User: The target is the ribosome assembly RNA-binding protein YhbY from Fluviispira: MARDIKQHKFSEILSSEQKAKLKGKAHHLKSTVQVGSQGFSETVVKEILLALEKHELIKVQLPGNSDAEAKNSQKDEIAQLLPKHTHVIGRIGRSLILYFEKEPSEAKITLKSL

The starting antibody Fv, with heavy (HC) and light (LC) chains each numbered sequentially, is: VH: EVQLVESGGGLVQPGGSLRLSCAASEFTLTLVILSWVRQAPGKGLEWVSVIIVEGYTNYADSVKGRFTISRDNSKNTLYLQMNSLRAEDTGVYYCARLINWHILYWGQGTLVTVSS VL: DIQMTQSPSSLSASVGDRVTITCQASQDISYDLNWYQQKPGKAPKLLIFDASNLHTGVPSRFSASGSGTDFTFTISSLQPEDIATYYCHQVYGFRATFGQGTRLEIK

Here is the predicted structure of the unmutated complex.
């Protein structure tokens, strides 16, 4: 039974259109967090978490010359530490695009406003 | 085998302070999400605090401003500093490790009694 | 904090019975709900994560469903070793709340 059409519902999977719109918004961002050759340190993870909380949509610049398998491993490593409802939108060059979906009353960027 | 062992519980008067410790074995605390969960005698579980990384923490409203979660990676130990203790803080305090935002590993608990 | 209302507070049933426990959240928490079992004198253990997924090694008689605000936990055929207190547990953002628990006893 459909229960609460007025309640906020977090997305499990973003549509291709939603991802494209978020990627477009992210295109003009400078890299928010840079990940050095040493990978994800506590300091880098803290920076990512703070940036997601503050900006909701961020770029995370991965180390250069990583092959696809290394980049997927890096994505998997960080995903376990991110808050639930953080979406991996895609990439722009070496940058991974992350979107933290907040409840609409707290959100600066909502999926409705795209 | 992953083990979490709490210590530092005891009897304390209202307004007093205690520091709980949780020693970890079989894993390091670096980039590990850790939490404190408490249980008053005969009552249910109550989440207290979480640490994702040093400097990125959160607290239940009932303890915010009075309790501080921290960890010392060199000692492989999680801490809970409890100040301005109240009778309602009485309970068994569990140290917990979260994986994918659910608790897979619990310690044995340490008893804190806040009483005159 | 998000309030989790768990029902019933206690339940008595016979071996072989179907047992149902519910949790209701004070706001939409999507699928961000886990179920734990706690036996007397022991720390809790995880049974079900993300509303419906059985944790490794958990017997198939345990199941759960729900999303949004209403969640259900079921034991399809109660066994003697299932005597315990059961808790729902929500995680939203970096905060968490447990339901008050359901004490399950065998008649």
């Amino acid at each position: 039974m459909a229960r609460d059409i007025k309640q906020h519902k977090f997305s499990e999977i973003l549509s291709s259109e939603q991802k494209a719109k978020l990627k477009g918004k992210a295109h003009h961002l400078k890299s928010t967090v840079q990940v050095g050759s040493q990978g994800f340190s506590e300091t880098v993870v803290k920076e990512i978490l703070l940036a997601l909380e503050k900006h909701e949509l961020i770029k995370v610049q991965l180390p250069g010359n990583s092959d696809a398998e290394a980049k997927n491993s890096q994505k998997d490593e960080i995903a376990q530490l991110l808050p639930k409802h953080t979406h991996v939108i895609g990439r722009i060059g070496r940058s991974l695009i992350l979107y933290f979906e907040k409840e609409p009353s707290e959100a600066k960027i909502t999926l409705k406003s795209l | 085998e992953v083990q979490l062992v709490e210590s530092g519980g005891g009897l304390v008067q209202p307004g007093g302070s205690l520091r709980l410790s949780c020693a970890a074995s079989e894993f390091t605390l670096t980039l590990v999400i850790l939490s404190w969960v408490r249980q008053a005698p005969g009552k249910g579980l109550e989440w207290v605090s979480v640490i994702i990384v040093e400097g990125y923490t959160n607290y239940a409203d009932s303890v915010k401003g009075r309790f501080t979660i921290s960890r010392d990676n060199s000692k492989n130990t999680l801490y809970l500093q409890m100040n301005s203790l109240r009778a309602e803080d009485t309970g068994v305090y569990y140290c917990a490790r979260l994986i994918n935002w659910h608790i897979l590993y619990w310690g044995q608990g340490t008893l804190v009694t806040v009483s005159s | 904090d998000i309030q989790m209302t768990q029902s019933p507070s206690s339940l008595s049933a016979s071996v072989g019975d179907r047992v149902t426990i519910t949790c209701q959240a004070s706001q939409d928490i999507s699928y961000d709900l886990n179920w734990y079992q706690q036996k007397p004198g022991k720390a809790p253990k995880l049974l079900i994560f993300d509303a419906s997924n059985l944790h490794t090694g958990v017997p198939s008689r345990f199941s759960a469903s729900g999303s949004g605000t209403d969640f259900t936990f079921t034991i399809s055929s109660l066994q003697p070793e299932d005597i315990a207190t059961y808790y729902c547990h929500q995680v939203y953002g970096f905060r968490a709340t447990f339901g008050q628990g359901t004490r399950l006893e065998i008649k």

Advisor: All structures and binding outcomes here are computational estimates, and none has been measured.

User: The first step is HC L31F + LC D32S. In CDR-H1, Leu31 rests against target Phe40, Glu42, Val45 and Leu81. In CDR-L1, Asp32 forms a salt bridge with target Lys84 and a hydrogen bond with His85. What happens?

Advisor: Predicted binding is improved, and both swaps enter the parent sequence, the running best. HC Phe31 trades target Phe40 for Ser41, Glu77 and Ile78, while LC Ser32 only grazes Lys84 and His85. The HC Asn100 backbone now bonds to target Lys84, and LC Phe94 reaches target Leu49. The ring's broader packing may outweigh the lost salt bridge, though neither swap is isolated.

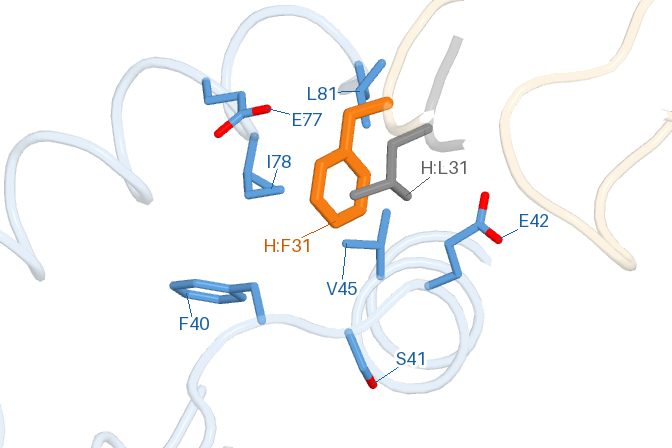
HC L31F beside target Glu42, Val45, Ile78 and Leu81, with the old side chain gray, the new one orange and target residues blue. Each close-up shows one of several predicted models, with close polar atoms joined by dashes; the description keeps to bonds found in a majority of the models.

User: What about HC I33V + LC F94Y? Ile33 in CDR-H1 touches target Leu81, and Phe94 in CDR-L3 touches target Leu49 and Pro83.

************

- **WORK REQUIRED**: Set down, exactly as they appear, the lines above from the first one to the line that holds "Here is the", both included, please, and no others.

- **ANSWER**:
User: The target is the ribosome assembly RNA-binding protein YhbY from Fluviispira: MARDIKQHKFSEILSSEQKAKLKGKAHHLKSTVQVGSQGFSETVVKEILLALEKHELIKVQLPGNSDAEAKNSQKDEIAQLLPKHTHVIGRIGRSLILYFEKEPSEAKITLKSL

The starting antibody Fv, with heavy (HC) and light (LC) chains each numbered sequentially, is: VH: EVQLVESGGGLVQPGGSLRLSCAASEFTLTLVILSWVRQAPGKGLEWVSVIIVEGYTNYADSVKGRFTISRDNSKNTLYLQMNSLRAEDTGVYYCARLINWHILYWGQGTLVTVSS VL: DIQMTQSPSSLSASVGDRVTITCQASQDISYDLNWYQQKPGKAPKLLIFDASNLHTGVPSRFSASGSGTDFTFTISSLQPEDIATYYCHQVYGFRATFGQGTRLEIK

Here is the predicted structure of the unmutated complex.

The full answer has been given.